• _Records from a data source_
----------------

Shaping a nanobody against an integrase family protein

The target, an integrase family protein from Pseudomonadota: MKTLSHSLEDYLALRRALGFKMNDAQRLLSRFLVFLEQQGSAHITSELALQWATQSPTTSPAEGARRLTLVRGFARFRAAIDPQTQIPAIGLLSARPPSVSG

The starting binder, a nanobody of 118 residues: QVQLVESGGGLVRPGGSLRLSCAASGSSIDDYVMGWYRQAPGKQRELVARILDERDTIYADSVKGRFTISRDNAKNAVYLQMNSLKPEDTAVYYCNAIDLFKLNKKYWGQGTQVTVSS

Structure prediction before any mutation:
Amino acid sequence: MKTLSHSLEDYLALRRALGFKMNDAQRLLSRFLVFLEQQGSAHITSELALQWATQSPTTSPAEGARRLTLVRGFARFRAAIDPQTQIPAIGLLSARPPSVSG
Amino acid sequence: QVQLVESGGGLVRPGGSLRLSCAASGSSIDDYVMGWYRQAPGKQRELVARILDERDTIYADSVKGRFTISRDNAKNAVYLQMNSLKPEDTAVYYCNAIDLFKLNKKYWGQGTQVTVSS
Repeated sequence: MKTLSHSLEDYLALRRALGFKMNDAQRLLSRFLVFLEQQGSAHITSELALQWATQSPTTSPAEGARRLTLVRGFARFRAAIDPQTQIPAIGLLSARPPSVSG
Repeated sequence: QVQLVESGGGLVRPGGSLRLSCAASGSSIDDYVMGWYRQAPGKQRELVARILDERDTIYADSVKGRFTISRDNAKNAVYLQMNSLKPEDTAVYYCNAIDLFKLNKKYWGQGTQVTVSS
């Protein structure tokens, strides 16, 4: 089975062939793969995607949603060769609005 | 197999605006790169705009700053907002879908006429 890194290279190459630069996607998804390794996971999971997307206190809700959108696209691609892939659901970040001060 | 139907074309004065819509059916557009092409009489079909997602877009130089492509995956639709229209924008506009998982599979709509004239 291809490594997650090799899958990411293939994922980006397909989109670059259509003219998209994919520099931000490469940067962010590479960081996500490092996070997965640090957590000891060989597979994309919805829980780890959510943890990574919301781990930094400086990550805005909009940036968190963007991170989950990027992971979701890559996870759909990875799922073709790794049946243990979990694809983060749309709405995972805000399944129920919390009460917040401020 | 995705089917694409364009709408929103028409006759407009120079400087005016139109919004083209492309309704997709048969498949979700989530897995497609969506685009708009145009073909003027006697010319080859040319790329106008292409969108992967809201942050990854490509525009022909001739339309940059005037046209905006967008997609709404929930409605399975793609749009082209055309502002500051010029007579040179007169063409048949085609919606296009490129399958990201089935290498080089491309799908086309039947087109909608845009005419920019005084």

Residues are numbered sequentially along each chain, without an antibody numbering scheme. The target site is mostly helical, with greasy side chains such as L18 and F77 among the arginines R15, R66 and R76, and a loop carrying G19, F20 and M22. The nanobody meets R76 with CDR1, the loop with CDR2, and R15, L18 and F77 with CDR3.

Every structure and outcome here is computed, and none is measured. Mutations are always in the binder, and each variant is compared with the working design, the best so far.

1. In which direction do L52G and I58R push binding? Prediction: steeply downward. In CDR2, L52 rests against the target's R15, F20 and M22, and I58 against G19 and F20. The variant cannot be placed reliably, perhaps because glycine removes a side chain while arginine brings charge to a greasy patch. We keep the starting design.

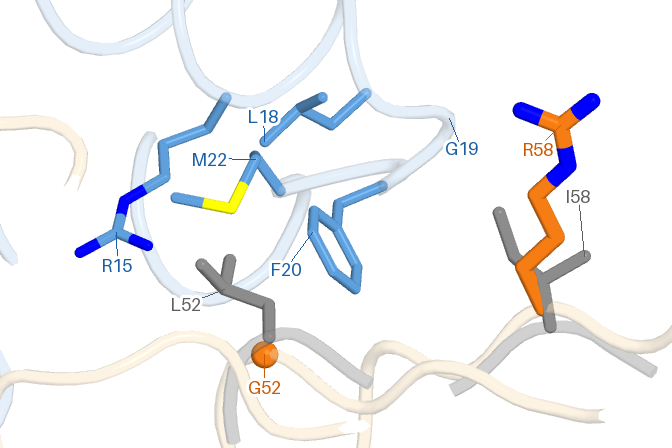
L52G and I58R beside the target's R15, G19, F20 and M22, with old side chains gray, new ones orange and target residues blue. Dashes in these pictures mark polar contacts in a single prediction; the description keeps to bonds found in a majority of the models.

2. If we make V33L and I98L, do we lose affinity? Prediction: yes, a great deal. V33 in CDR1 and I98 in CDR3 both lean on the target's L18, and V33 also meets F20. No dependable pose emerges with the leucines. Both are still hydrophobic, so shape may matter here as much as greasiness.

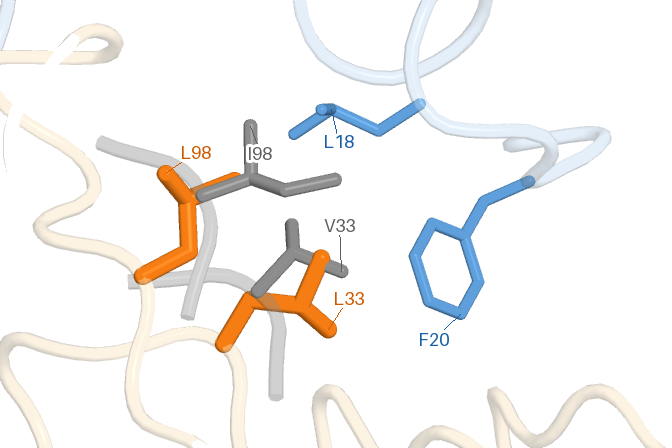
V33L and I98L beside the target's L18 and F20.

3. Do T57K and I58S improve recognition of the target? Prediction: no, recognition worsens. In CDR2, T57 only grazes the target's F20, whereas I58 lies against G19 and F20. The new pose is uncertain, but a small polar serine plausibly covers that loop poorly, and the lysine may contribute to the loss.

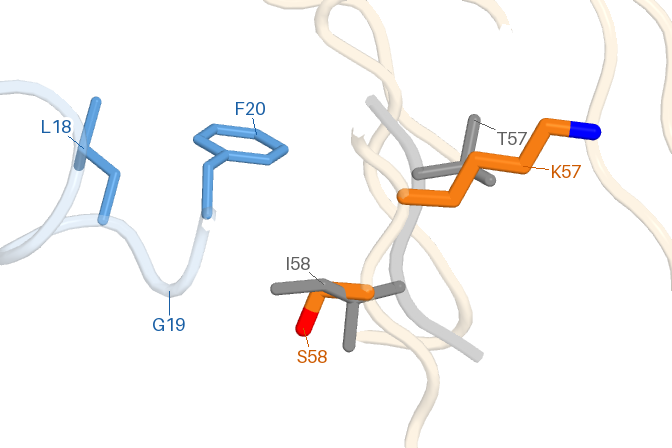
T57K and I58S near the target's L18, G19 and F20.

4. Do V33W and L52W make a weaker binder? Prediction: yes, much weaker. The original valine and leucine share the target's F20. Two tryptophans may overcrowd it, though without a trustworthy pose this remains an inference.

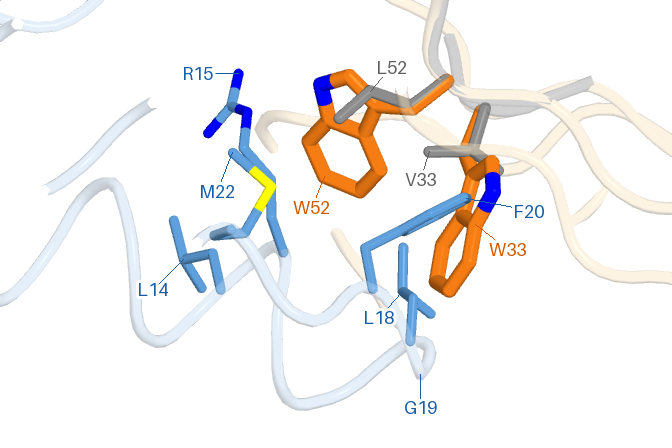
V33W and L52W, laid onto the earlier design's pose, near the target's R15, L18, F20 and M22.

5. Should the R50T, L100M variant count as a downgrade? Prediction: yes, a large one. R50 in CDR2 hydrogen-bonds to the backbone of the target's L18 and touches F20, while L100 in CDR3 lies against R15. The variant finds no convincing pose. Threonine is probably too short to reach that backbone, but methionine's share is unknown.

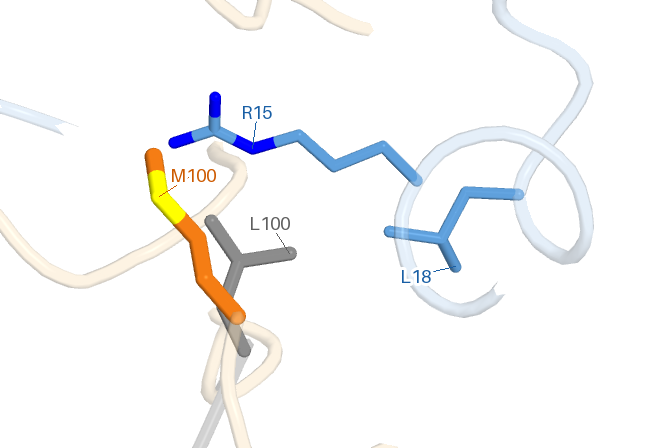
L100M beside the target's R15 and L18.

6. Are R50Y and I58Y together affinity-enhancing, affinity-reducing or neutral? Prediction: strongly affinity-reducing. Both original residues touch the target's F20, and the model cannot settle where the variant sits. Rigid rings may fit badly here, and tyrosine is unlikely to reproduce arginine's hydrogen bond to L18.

----------------

• _Exercise_
Looking at the data above, show all lines where the word "acid" occurs.

• _Written answer_
Amino acid sequence: MKTLSHSLEDYLALRRALGFKMNDAQRLLSRFLVFLEQQGSAHITSELALQWATQSPTTSPAEGARRLTLVRGFARFRAAIDPQTQIPAIGLLSARPPSVSG
Amino acid sequence: QVQLVESGGGLVRPGGSLRLSCAASGSSIDDYVMGWYRQAPGKQRELVARILDERDTIYADSVKGRFTISRDNAKNAVYLQMNSLKPEDTAVYYCNAIDLFKLNKKYWGQGTQVTVSS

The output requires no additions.